(Data records)

::::::

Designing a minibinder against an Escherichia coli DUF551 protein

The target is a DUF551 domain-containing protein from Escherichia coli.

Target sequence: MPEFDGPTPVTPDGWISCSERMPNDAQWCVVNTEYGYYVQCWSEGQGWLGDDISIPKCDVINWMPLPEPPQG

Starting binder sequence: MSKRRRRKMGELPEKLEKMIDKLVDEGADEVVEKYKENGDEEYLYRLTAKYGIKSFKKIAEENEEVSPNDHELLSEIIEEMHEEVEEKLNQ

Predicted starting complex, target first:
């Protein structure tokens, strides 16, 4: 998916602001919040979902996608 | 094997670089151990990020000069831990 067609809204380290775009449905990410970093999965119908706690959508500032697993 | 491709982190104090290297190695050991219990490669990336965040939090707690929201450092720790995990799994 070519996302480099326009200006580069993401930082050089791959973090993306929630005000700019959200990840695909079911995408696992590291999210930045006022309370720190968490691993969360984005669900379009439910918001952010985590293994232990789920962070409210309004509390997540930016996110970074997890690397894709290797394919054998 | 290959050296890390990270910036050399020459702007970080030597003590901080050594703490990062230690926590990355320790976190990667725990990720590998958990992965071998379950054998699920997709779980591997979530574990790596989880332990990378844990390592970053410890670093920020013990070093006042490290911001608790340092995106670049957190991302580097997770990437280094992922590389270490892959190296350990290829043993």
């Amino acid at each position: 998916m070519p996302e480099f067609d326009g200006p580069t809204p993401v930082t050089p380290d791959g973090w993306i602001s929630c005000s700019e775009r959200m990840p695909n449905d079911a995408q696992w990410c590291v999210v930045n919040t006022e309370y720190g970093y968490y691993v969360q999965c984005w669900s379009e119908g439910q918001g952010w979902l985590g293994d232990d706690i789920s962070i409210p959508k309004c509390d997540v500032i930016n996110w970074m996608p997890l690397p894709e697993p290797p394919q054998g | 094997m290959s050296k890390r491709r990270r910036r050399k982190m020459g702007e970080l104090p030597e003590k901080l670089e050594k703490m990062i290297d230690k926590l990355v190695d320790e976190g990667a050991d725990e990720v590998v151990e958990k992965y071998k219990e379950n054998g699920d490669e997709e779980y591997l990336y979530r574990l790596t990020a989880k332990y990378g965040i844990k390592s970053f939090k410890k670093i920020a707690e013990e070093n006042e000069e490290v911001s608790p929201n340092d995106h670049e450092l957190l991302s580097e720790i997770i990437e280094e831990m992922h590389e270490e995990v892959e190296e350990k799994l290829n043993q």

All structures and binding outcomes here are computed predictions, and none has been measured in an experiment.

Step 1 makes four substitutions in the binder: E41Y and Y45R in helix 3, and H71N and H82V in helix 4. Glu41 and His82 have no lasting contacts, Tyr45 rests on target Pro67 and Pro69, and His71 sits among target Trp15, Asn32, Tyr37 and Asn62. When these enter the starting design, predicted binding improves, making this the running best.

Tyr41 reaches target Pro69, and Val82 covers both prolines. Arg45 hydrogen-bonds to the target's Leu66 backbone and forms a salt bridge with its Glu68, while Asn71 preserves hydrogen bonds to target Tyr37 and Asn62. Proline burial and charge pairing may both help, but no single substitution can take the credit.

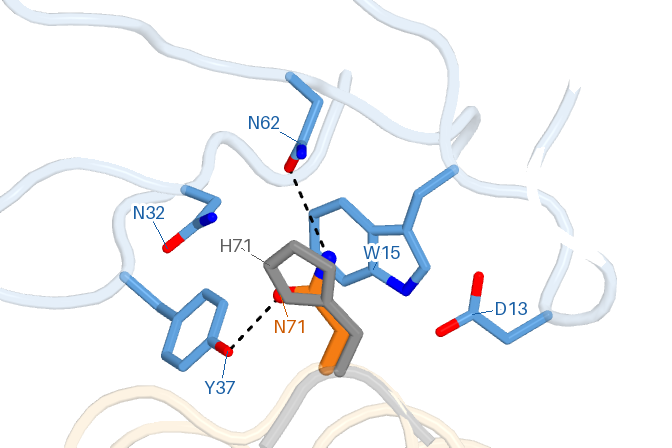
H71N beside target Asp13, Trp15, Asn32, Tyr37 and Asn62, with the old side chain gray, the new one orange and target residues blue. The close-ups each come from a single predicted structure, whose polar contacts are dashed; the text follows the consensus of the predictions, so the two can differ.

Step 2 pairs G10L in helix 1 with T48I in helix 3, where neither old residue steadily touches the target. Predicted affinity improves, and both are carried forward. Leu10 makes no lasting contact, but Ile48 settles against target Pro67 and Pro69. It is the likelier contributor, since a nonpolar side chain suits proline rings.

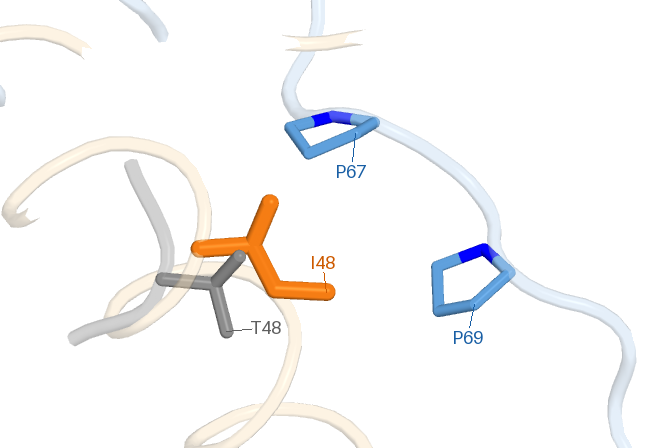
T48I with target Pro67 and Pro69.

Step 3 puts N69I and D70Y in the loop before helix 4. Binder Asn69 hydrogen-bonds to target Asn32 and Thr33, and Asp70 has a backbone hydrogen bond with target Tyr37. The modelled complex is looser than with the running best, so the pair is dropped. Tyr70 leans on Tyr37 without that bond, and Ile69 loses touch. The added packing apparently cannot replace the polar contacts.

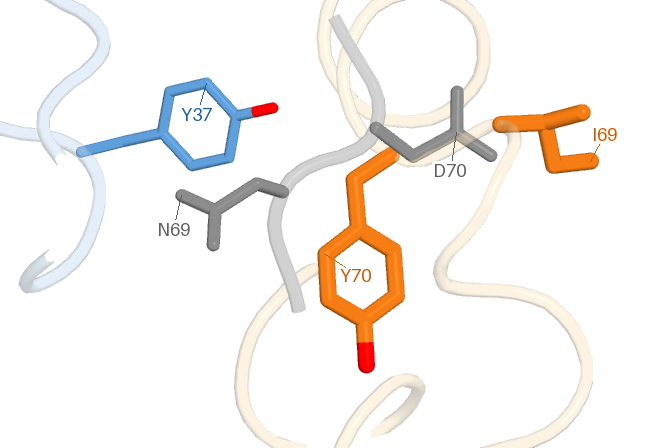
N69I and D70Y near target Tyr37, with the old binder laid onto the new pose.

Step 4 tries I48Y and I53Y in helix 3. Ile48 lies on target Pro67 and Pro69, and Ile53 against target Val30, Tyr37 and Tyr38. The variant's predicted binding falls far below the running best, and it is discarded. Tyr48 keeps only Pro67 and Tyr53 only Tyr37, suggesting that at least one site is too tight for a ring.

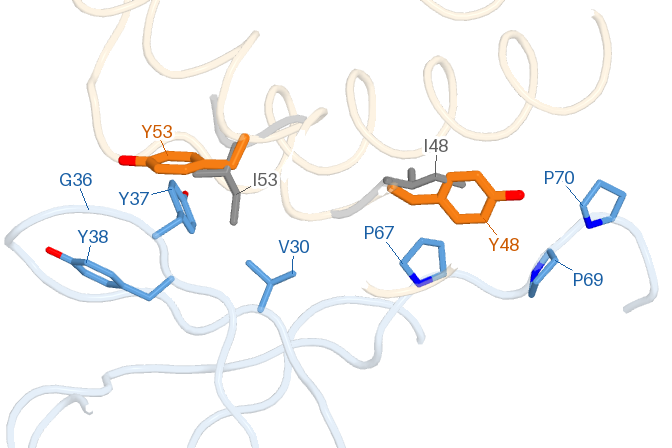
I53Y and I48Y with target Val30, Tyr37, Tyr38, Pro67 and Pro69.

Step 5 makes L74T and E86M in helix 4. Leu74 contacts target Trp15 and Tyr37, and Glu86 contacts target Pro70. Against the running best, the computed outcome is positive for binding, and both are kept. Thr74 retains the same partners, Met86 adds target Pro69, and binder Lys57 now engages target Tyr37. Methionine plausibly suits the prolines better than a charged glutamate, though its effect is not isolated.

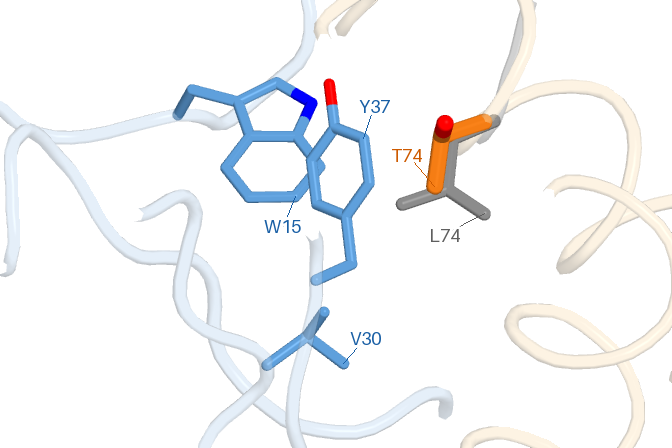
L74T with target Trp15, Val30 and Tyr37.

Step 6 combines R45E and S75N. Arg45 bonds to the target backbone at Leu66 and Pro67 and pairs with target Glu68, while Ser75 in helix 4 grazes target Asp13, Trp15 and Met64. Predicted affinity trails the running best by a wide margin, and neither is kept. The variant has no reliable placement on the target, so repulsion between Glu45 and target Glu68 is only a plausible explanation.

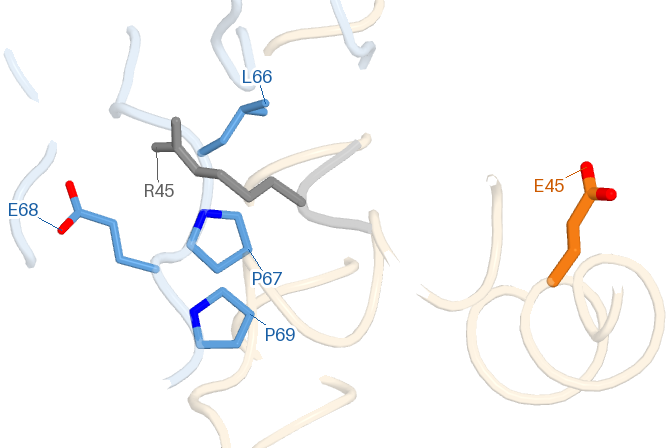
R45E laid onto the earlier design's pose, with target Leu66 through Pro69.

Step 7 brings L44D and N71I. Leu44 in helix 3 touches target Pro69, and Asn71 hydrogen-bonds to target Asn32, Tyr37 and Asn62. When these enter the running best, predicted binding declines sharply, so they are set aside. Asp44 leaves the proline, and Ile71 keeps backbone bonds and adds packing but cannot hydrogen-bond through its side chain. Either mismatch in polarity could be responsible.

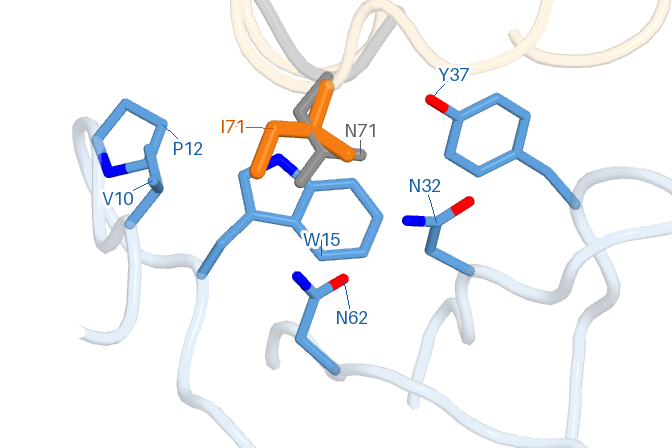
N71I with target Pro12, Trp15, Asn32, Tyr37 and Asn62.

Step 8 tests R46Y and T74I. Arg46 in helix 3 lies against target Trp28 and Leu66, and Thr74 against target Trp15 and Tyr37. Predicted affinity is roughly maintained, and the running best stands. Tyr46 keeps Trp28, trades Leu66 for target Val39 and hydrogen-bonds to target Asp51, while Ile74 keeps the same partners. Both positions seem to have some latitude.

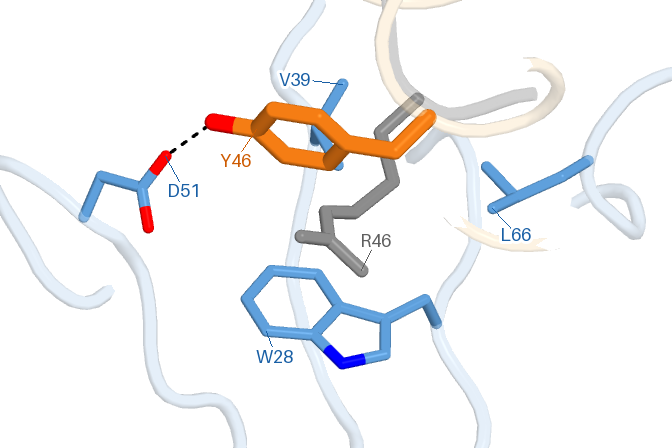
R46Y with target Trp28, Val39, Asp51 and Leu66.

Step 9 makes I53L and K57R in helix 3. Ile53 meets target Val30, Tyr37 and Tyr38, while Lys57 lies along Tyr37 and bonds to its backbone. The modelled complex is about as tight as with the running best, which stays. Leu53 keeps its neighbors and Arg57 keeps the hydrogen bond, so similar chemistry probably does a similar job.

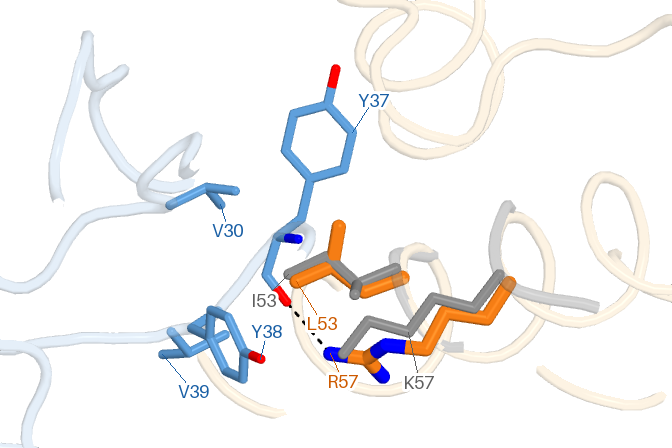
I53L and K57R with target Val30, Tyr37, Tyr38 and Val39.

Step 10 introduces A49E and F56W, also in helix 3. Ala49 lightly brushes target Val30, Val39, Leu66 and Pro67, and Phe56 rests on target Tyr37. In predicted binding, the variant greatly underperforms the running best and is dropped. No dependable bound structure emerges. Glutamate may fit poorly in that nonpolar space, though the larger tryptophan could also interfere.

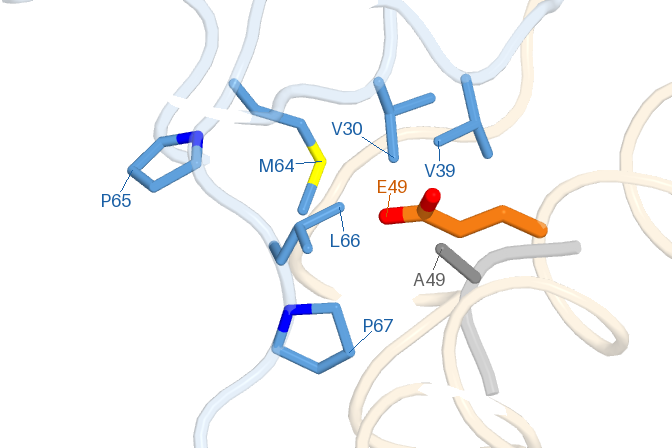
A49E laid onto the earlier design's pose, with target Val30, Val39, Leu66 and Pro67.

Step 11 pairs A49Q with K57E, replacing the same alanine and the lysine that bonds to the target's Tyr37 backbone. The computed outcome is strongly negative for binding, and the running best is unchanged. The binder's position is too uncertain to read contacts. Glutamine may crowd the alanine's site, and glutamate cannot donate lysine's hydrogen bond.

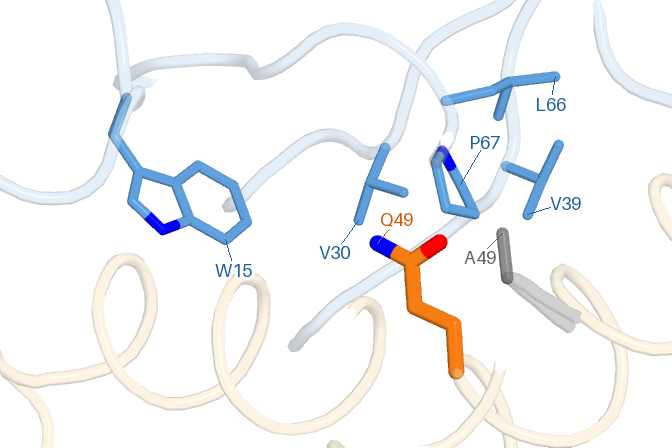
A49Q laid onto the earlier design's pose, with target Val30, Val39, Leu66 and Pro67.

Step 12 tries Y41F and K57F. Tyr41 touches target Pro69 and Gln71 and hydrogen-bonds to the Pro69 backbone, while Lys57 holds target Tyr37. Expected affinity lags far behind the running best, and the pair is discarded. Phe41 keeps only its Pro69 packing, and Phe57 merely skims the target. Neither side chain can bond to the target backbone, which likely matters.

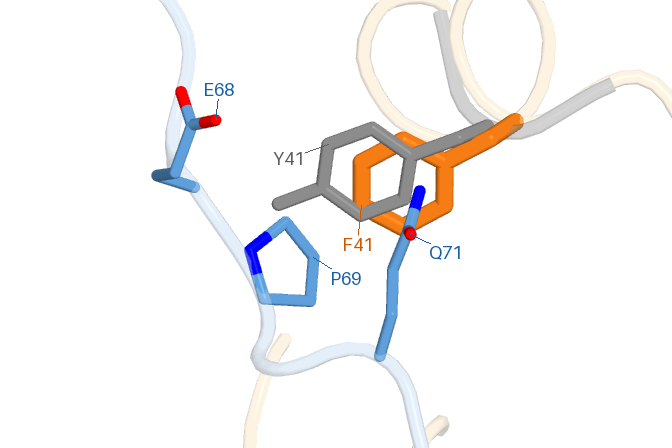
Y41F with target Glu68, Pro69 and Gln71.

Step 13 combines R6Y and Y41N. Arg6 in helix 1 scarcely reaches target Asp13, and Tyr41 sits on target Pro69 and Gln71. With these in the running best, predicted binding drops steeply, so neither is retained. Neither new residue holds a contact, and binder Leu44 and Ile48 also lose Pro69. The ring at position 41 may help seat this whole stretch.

::::::

Exercise description:
All that belongs in the answer is the lines from the line with "A49Q laid onto" through the closing line of the entries, inclusive, transcribed exactly and free of pictures.

Written solution:
A49Q laid onto the earlier design's pose, with target Val30, Val39, Leu66 and Pro67.

Step 12 tries Y41F and K57F. Tyr41 touches target Pro69 and Gln71 and hydrogen-bonds to the Pro69 backbone, while Lys57 holds target Tyr37. Expected affinity lags far behind the running best, and the pair is discarded. Phe41 keeps only its Pro69 packing, and Phe57 merely skims the target. Neither side chain can bond to the target backbone, which likely matters.

Y41F with target Glu68, Pro69 and Gln71.

Step 13 combines R6Y and Y41N. Arg6 in helix 1 scarcely reaches target Asp13, and Tyr41 sits on target Pro69 and Gln71. With these in the running best, predicted binding drops steeply, so neither is retained. Neither new residue holds a contact, and binder Leu44 and Ile48 also lose Pro69. The ring at position 41 may help seat this whole stretch.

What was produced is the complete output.